有李镜在,天人之下的修行者,能带来什么麻烦?
要知道,天人层次,已经是一个宗门的中坚了。
天人再往上,那便是名宿和教主级别的生死与神桥境界的大高手了。
“木耳,下船了!”李镜吆喝一声,带着秦牧和小狐狸前往堤江县。
一路走去,街上两侧都停着棺材。
棺材湿漉漉的,很明显是才打捞上来,水渍还未消散。
浑浊的江水顺着棺材的棱角向下滴落,落在地上,洇成一个个小水洼。
秦牧瞧见这般光景,不由得攥紧拳头。
李镜带着他和狐灵儿来到一间客栈住下,先前在镶龙城置换的大丰币这个时候倒是排上了用场。
入房休息后,他们直接差遣店小二把饭菜送来。
兄弟和小狐狸也好好休息起来。
天色渐晚,夜色渐浓。
秦牧和狐灵儿趴在窗口,仰望悬挂在夜空中那一轮好似玉盘的皓月。
“这就是月亮呀!”
秦牧满脸讶然,狐灵儿小嘴微张,半天合不拢。
“公子,这延康不愧是大墟之外,虽然危险无比,处处危机,可是却有大墟没有的景色!”
狐灵儿一脸迷醉的注视着月亮,民间怪谈中,本就有狐狸拜月的传说。
狐灵儿初见月亮,心里的那股喜欢,简直要溢出来。
“镜哥,你不看两眼嘛?”秦牧转身看向李镜,道:“这可是月亮呀,大墟没有的景致!”
“月亮而已,以前常看。”李镜毫不意外,反而不断查看手中的大育天魔经,他头也不抬地道:“与其在哪里赏月,不如好好修行!等下就要生乱了!”

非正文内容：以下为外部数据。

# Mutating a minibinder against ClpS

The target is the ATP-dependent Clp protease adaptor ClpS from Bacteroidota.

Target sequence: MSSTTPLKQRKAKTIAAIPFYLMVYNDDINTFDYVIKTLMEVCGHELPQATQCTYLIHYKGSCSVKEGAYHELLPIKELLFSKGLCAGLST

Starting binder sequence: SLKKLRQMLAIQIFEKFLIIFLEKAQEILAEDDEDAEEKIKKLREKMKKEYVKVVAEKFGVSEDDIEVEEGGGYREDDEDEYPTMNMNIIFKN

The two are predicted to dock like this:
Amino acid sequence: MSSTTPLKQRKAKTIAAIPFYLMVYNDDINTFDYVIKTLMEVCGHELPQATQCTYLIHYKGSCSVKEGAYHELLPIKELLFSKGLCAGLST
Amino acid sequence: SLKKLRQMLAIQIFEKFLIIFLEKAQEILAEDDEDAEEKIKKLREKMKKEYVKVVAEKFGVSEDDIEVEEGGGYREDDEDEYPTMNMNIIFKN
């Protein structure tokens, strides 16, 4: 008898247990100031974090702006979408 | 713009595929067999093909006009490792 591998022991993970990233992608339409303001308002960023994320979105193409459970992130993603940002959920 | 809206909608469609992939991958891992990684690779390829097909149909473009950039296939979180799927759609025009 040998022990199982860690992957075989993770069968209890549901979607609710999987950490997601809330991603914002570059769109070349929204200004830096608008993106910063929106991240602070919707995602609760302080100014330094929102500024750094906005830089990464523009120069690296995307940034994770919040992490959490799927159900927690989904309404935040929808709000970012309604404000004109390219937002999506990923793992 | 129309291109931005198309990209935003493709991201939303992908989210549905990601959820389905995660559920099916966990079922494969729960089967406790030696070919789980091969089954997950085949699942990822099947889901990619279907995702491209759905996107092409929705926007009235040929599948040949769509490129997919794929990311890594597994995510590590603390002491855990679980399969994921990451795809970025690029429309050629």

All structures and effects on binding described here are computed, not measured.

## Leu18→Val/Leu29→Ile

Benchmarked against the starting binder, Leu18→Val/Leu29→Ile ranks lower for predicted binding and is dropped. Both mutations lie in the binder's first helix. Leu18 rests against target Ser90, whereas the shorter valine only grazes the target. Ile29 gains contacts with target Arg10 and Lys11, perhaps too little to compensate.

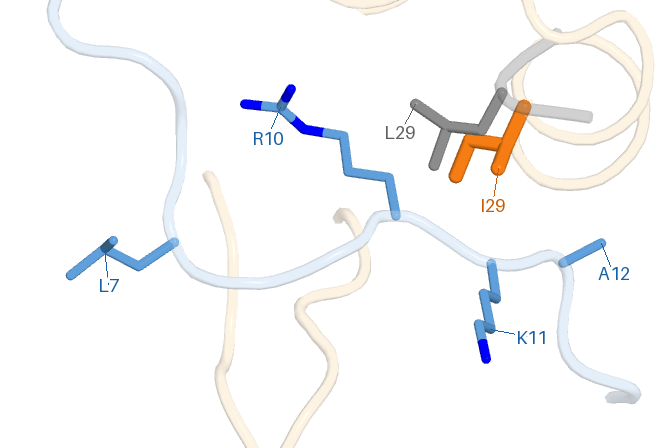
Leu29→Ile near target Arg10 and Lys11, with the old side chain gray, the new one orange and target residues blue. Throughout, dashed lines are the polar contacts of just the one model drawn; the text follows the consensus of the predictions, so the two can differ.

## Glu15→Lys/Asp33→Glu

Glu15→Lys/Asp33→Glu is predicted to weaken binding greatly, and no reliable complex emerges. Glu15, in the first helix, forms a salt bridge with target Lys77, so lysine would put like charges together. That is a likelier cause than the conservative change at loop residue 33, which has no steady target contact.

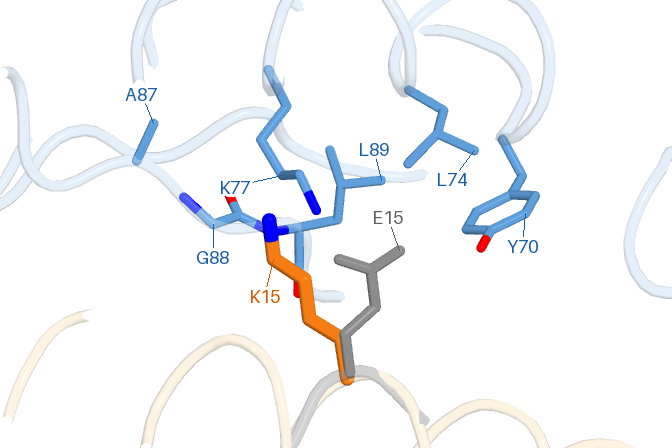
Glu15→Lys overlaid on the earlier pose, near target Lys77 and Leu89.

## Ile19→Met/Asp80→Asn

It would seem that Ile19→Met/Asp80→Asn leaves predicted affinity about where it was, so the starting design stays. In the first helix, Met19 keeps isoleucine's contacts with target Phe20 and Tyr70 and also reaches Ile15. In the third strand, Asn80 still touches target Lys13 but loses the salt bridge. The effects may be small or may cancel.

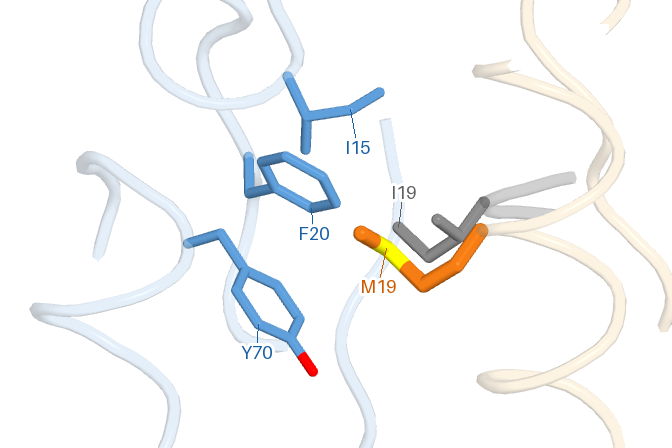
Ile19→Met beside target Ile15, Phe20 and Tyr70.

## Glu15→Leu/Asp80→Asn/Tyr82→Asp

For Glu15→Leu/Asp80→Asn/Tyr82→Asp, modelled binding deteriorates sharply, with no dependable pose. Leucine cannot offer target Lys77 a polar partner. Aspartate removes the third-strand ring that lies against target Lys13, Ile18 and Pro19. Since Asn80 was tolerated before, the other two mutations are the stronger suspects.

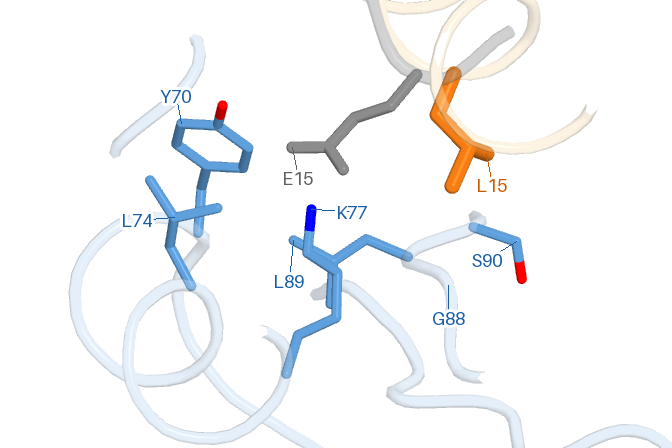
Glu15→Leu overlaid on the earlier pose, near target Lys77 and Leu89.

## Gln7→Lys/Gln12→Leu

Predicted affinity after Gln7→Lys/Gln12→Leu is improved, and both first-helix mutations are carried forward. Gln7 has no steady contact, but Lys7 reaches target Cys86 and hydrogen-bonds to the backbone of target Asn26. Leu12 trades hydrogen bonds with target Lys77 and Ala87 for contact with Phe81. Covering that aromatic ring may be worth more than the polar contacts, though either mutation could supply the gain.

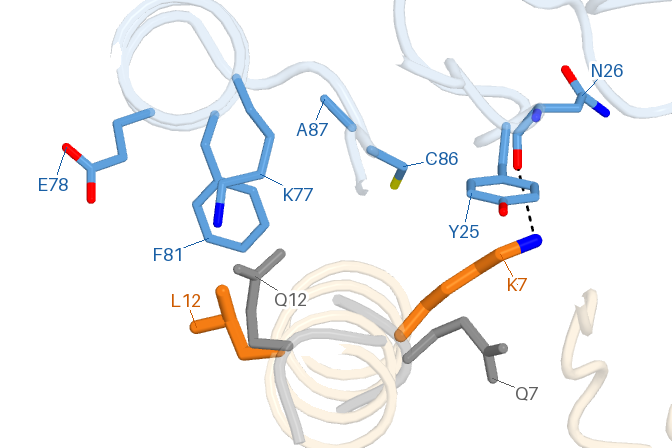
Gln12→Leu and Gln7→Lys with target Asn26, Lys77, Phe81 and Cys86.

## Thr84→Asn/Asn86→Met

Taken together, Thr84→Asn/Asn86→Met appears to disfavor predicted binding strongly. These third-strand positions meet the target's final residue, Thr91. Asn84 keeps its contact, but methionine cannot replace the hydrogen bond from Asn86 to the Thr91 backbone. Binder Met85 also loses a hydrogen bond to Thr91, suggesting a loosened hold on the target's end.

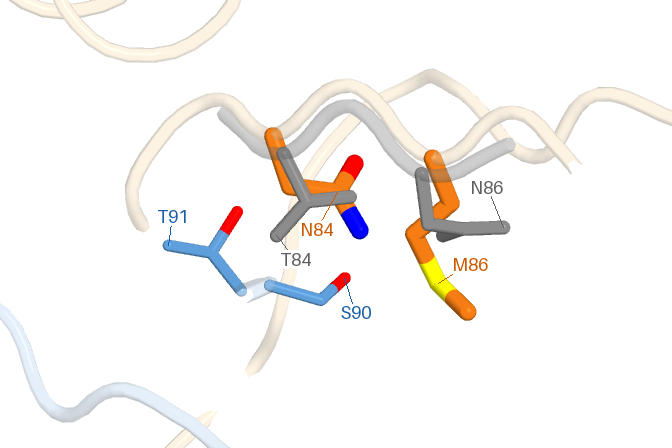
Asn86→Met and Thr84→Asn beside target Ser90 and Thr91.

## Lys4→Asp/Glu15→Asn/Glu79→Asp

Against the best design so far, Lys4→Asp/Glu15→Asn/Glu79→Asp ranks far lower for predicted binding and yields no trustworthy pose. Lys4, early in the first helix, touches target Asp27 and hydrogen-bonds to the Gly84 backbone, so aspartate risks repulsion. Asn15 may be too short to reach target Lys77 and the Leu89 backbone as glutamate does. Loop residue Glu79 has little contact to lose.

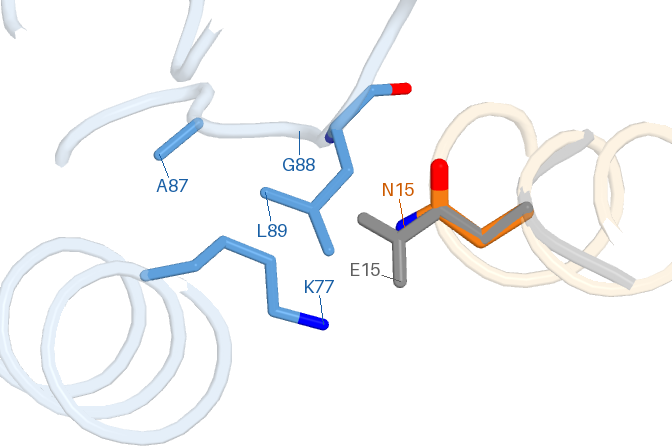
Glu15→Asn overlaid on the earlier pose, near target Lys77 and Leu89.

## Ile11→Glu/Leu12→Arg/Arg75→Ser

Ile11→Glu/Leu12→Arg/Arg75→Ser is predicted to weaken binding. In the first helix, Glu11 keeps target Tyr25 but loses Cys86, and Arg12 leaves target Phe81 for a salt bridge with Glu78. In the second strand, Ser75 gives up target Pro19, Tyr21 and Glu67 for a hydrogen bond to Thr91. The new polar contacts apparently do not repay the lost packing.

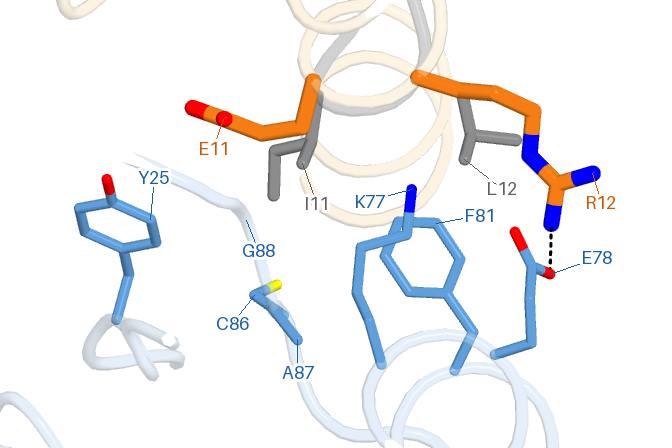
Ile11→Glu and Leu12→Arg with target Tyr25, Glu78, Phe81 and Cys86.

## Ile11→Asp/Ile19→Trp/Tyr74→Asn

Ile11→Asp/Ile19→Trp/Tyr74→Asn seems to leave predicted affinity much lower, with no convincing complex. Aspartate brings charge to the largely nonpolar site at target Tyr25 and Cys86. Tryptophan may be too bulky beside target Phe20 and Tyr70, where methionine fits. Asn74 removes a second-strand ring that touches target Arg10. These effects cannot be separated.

“我就知道!”秦牧一脸看透李镜的神色,呲牙笑道:“镜哥你本就嗜战,在大墟里闷头苦练一年半,没怎么打过架,如今出来了,必然要打个痛快!”
秦牧顿了顿,问道:“是江上的棺材?”
“那不过是排头兵!”李镜道:“大的在后面呢!若是不想修行,就先把行李收拾一下,免得等下跑路的时候,丢了东西!”
秦牧眨眨眼睛,好奇发问道:“镜哥,你该不会要闹一场大的吧!”
“什么叫闹一场大的!”李镜抬起头来,白了秦牧一眼,道:“至多,和天人境界的神通者干上一次!”
秦牧忍不住吐了吐舌头,他与狐灵儿对视,两者都看到对方眼里的惊愕与讶然。
不愧是镜哥/镜公子,这等性格还真是侵略如野火,狂放似燎原。